Gerry juga mengungkapkan, Icing juga pernah menjadi salah satu penyebab Air France 447 jatuh ke Samudra Atlantik pada 1 Juni 2009 lalu.


“Pesawat kena es atau icing karena berada di sekeliling awan badai. Icing ini masalah lama,” kata pakar penerbangan dan investigator swasta kasus kecelakaan pesawat, Gerry Soejatman seperti dikutip CNN Indonesia, Jumat (30/01/2015).


Menurut Gerry, dalam dunia penerbangan, Icing merupakan persoalan lama. Dan kerap terjadi saat perubahan iklim seperti saat ini.


“Saya khawatir icing akan lebih sering terjadi,” kata Gerry. Menurutnya, cuaca saat ini relatif ekstrem ketimbang dahulu” ungkap pria yang membantu melakukan investigasi secara independen.
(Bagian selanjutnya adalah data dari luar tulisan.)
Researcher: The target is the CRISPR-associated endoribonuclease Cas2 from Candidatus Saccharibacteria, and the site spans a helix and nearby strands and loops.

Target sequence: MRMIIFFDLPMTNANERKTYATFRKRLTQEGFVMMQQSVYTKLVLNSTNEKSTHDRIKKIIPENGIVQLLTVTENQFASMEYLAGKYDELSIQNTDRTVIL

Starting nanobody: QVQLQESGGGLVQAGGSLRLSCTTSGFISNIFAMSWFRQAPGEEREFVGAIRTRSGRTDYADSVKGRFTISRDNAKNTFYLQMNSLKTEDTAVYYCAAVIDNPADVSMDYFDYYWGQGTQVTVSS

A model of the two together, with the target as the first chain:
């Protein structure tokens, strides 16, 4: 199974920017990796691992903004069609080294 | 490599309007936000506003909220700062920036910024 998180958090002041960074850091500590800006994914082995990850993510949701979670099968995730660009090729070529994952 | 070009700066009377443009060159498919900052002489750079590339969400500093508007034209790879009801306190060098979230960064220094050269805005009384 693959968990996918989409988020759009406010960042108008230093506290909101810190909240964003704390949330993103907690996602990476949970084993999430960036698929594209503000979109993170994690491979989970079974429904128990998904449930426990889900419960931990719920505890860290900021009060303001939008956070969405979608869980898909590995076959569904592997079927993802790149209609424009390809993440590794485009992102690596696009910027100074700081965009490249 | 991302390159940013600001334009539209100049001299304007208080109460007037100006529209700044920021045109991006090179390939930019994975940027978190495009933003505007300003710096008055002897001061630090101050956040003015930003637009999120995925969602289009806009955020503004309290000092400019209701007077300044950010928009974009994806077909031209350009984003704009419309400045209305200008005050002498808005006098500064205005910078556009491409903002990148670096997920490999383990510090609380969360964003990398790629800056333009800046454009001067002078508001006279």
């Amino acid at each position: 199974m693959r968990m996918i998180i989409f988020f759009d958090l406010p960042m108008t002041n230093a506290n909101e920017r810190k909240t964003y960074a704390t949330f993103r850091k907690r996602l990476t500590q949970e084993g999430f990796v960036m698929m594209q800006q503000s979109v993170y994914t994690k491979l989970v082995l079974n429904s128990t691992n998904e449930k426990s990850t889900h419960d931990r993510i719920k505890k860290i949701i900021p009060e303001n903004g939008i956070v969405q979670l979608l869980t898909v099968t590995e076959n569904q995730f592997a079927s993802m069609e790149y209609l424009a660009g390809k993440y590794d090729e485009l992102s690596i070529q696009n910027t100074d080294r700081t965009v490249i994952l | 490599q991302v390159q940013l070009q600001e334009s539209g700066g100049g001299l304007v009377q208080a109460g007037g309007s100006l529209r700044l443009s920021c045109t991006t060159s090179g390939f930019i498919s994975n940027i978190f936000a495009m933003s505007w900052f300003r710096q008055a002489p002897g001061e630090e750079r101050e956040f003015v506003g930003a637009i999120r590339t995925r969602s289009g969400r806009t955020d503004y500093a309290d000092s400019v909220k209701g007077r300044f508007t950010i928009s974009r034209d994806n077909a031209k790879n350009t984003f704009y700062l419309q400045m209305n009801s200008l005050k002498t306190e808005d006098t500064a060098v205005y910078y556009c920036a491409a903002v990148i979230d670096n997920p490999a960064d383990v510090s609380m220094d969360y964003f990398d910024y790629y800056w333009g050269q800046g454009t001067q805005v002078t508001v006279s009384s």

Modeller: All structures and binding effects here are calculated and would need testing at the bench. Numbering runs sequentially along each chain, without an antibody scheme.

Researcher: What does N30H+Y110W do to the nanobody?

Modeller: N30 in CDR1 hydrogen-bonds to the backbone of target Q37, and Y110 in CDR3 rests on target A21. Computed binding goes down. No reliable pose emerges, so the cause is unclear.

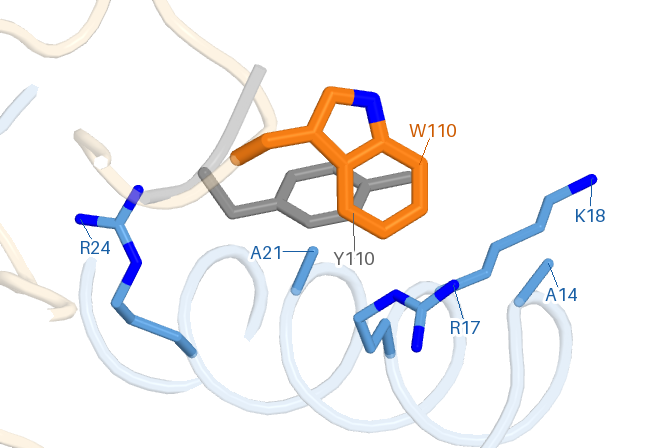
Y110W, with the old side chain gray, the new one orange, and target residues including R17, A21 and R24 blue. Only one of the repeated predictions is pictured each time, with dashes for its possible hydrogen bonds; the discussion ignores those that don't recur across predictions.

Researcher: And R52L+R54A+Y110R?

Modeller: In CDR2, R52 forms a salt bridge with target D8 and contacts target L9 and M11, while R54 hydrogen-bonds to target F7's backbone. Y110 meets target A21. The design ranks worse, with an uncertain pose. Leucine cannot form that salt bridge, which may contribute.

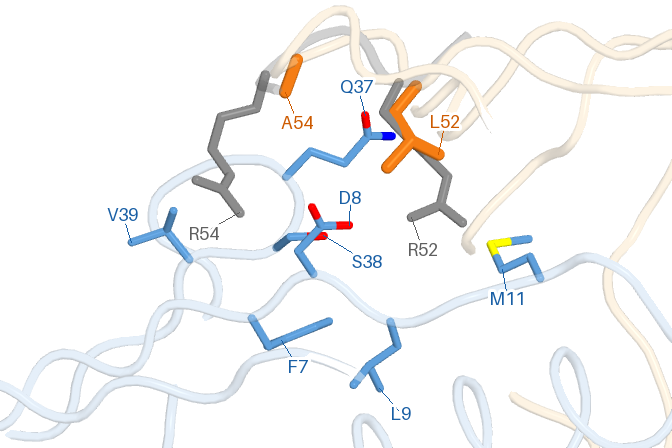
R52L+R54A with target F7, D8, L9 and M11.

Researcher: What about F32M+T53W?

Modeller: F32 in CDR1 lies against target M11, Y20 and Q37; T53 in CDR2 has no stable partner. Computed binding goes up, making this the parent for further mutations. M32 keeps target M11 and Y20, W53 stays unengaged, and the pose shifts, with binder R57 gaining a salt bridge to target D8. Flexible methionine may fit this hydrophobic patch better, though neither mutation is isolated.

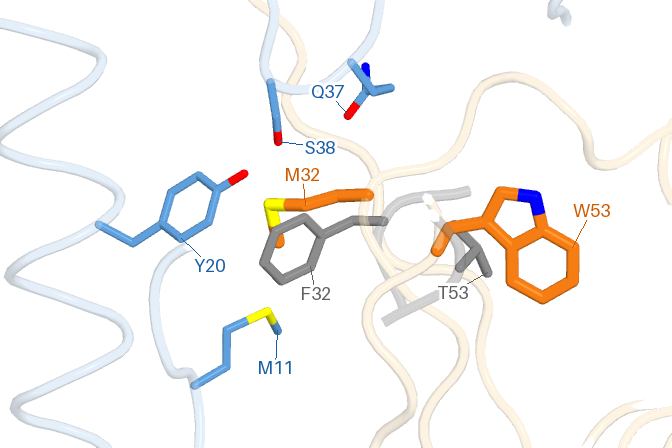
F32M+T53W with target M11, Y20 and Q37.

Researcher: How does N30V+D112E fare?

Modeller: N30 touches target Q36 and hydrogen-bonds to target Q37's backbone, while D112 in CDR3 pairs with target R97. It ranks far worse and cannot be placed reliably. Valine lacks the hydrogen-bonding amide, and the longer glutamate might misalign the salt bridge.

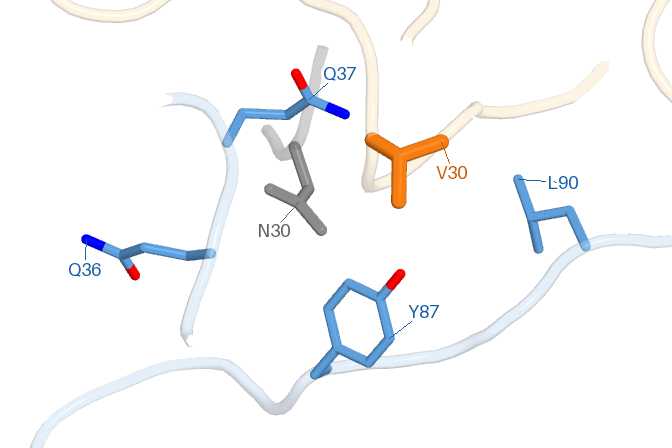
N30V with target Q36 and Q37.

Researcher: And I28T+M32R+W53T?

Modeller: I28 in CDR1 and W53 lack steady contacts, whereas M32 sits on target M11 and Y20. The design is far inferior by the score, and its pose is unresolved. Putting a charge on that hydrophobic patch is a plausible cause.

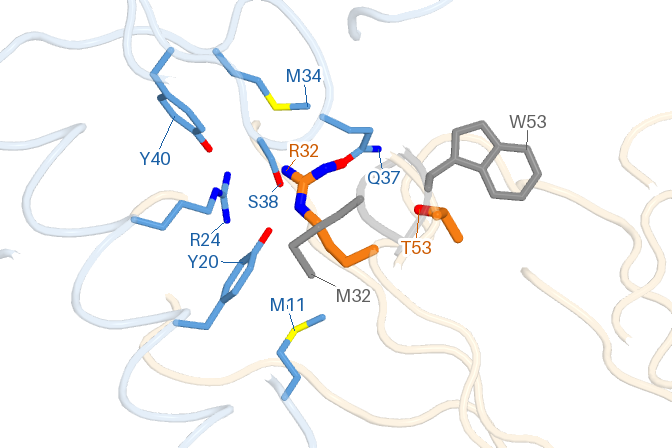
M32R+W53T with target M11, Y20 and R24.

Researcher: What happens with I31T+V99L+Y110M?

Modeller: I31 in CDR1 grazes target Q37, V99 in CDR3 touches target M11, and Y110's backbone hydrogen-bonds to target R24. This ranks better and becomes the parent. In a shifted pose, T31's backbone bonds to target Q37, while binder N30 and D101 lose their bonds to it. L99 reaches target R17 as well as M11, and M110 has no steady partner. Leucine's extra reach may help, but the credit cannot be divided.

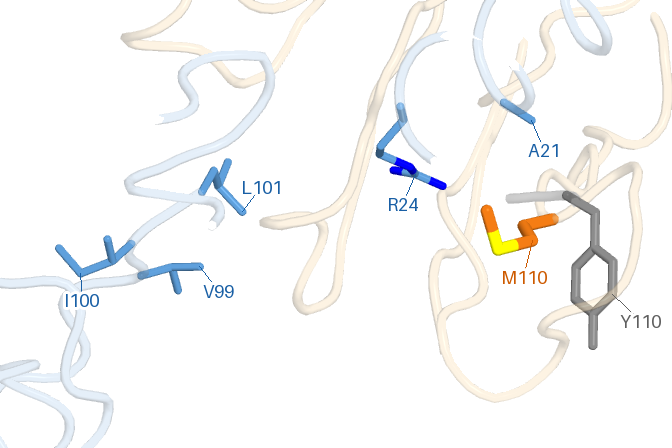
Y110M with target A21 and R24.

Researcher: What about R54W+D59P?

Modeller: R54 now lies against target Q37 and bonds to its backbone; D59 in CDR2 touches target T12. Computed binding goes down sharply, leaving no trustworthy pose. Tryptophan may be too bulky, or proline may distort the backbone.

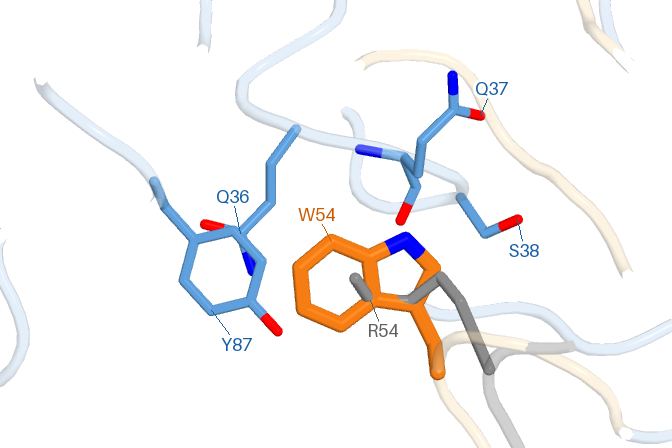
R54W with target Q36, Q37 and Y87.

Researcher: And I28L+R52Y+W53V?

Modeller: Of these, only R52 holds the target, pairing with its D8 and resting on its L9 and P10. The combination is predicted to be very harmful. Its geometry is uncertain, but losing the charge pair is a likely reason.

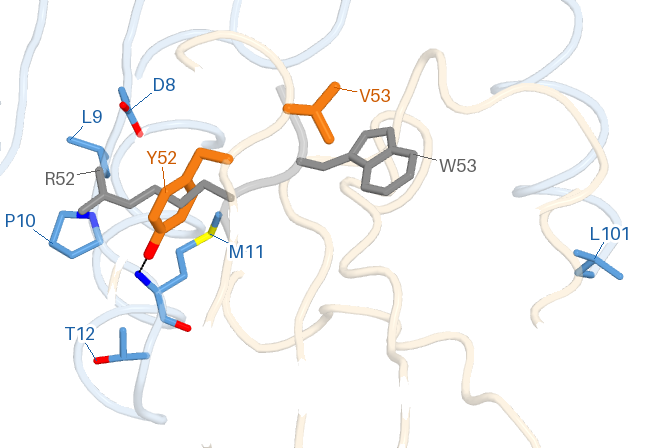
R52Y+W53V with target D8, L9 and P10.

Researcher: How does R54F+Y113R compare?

“Icing memang persoalan lama, tapi sepertinya akhir-akhir ini dengan perubahan iklim, saya khawatir icing akan lebih sering terjadi,” kata Gerry. Menurutnya, cuaca saat ini relatif ekstrem ketimbang dahulu.


“Beberapa pitot tube lama di beberapa tipe pesawat cenderung gampang terkena es, seperti pitot tube Airbus A330. Oleh sebab itu pabriknya diminta untuk mengganti dengan yang lebih baru, yang lebih tahan terhadap es,” ujar Gerry.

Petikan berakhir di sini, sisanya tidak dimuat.